The possibility of retaining the Bona school for lower grades in that area was also discussed as a possibility, if enough students could be found to maintain a three-teacher, six-grade school. At the time, the Bona district maintained a two-year, third class high school, and took in a portion of southern Cedar County that is now mostly under Stockton Lake.

“For a number of years Bona has maintained a Job high school which has rendered excellent service; but no one-teacher high school can adequately meet the needs of the children. It may be possible to enlarge the Bona building to accommodate a three-teacher, six-grade elementary school. Whether or not this proposal will be found advisable will depend on the results of a further study, to locate the homes of the children and the possible bus routes and similar detailed information which the survey staff could not secure in the limited time available. If there are not enough children from six to twelve years of age in the Bona territory to justify the maintenance of an elementary school, all of the children should be transported to Dadeville; otherwise, the children in the lower six grades may be kept at Bona and the children in the upper six grades be transported to Dadeville.”

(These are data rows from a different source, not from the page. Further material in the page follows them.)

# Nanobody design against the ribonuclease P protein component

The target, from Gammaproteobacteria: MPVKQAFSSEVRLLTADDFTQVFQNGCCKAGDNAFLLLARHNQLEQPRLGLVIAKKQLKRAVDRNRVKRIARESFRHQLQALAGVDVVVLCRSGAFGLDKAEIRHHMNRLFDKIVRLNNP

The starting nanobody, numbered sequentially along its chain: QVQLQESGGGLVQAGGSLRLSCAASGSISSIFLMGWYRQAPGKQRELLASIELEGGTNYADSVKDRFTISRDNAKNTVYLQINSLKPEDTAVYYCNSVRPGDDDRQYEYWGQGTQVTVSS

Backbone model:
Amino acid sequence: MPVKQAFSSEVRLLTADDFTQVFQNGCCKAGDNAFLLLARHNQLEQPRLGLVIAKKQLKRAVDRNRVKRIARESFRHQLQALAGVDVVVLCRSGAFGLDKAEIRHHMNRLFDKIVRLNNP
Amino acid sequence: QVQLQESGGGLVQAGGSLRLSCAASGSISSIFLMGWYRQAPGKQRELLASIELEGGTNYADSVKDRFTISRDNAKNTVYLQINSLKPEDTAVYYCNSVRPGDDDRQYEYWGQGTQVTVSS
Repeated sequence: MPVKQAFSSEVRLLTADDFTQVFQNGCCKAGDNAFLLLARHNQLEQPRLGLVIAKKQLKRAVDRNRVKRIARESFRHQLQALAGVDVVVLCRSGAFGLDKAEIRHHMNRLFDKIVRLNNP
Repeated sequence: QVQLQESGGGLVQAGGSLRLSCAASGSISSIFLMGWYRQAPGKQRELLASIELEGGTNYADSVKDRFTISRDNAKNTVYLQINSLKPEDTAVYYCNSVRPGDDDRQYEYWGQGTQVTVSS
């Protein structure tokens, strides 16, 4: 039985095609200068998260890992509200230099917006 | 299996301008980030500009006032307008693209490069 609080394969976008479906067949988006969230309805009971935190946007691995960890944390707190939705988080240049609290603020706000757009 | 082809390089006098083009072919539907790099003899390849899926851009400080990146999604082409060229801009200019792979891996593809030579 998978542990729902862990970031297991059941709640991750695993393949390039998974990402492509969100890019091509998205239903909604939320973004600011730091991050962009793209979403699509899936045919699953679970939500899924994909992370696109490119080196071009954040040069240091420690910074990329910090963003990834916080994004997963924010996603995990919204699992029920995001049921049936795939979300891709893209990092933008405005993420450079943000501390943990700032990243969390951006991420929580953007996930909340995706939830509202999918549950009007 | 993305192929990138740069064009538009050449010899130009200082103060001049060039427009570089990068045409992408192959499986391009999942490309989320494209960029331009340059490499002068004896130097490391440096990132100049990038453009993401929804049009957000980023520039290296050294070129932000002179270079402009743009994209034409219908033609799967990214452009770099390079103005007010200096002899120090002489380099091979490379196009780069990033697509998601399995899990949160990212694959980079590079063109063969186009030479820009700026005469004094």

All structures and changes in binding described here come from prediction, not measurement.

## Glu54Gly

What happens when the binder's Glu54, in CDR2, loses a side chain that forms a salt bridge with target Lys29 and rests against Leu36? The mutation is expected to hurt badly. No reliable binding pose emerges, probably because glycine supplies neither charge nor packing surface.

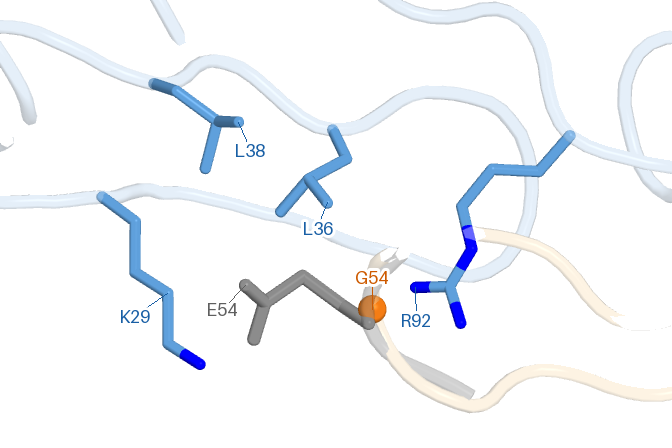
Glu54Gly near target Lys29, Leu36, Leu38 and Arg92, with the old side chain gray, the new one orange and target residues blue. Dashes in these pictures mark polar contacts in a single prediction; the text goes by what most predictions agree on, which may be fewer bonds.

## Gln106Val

The King school district from Polk County, which also maintained a two-year “Job” high school, was also included in this proposal, but no facilities of that district were to be retained. Also included in this proposal was the Flint Hill common district, on the Dade County side of Cane Hill, which reorganized with the Stockton R-I School District of Cedar County in the early 1950s.

Dadeville C-2 did eventually reorganize with Bona, King, and another Polk County common district (Edgewood) to form Dadeville R-II, but no consolidation with Everton ever occurred, and both the Dadeville R-II and Everton R-III districts have maintained their independence, and their small high schools, to the present day.

As the state predicted, both districts have some of the highest tax rates of any school district in the area — though as long as the communities continue to approve such measures to retain their own local schools, it is still their choice to make.